Stored data:
Segment Open

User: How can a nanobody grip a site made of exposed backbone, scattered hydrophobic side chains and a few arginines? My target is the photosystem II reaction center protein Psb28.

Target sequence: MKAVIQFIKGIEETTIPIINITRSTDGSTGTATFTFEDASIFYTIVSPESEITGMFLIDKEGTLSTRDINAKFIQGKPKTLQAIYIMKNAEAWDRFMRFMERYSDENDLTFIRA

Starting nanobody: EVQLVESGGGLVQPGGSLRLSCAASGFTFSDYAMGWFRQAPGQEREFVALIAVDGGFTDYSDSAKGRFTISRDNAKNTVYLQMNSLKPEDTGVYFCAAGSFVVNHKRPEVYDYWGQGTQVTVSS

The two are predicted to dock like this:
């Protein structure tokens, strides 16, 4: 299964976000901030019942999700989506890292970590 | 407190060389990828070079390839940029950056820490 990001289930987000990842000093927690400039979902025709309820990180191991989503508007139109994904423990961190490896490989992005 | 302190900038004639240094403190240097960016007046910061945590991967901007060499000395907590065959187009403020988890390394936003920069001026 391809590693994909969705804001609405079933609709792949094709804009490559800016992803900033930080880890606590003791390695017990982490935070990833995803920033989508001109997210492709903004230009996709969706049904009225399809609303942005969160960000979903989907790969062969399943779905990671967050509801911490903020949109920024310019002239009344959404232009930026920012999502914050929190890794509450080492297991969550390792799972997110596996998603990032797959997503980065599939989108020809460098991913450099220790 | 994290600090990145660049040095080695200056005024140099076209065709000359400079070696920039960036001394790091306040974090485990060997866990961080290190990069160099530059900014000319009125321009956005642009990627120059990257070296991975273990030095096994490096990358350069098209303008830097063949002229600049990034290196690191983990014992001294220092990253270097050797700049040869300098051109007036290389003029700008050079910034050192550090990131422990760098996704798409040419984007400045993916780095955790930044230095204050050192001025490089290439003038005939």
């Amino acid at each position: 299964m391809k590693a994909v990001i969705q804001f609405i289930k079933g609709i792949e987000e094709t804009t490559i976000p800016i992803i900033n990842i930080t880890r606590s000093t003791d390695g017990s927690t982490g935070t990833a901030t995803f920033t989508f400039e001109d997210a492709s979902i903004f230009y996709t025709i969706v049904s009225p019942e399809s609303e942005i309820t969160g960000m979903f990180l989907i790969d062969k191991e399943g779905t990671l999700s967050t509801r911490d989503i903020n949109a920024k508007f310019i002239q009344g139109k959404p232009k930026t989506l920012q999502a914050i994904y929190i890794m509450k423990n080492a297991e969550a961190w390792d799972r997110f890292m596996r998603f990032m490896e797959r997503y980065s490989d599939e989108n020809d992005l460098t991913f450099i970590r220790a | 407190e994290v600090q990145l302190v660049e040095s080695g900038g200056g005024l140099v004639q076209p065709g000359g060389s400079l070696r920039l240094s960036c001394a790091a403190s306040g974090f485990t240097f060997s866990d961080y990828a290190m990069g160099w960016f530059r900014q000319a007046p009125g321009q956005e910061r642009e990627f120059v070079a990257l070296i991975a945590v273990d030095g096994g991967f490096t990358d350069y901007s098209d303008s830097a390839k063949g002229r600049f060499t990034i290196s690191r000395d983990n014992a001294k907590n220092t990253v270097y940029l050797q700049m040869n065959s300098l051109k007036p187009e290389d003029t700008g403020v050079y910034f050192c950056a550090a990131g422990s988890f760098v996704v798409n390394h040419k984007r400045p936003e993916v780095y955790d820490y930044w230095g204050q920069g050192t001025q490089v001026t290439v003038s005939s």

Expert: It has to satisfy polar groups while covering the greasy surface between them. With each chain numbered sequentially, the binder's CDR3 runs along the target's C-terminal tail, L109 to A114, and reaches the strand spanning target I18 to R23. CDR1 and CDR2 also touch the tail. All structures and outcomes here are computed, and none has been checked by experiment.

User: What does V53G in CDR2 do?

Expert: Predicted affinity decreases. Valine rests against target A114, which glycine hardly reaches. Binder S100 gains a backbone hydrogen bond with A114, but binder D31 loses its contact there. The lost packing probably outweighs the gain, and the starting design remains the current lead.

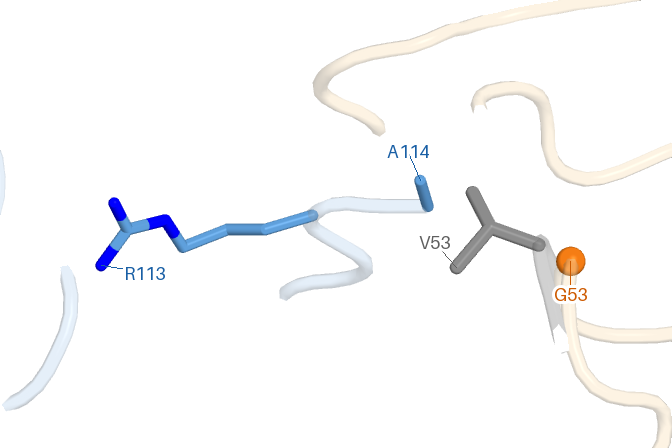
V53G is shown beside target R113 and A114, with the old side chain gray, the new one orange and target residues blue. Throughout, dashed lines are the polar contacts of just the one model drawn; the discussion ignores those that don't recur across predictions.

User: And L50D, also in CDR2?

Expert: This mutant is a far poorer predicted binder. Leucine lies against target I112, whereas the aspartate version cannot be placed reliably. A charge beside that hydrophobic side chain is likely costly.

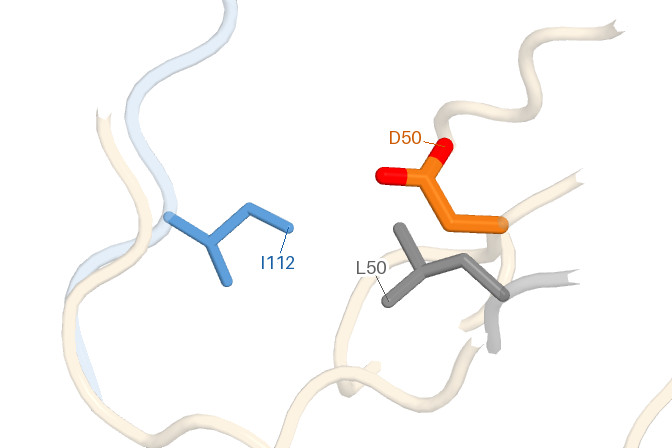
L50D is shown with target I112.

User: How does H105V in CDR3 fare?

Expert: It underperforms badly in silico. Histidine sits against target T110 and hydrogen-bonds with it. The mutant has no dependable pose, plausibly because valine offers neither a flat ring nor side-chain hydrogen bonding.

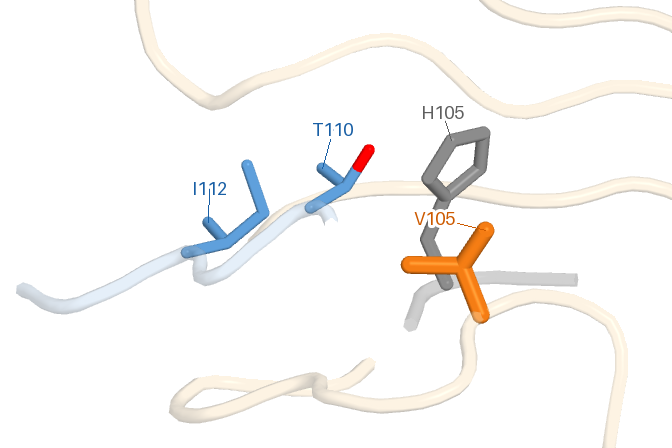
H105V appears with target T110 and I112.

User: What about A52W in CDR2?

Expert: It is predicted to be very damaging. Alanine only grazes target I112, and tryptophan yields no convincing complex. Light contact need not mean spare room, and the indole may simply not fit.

Segment Closed

Only lines containing the word "does" should appear in the answer, and every such line from the records above must be there.

User: What does V53G in CDR2 do?
User: How does H105V in CDR3 fare?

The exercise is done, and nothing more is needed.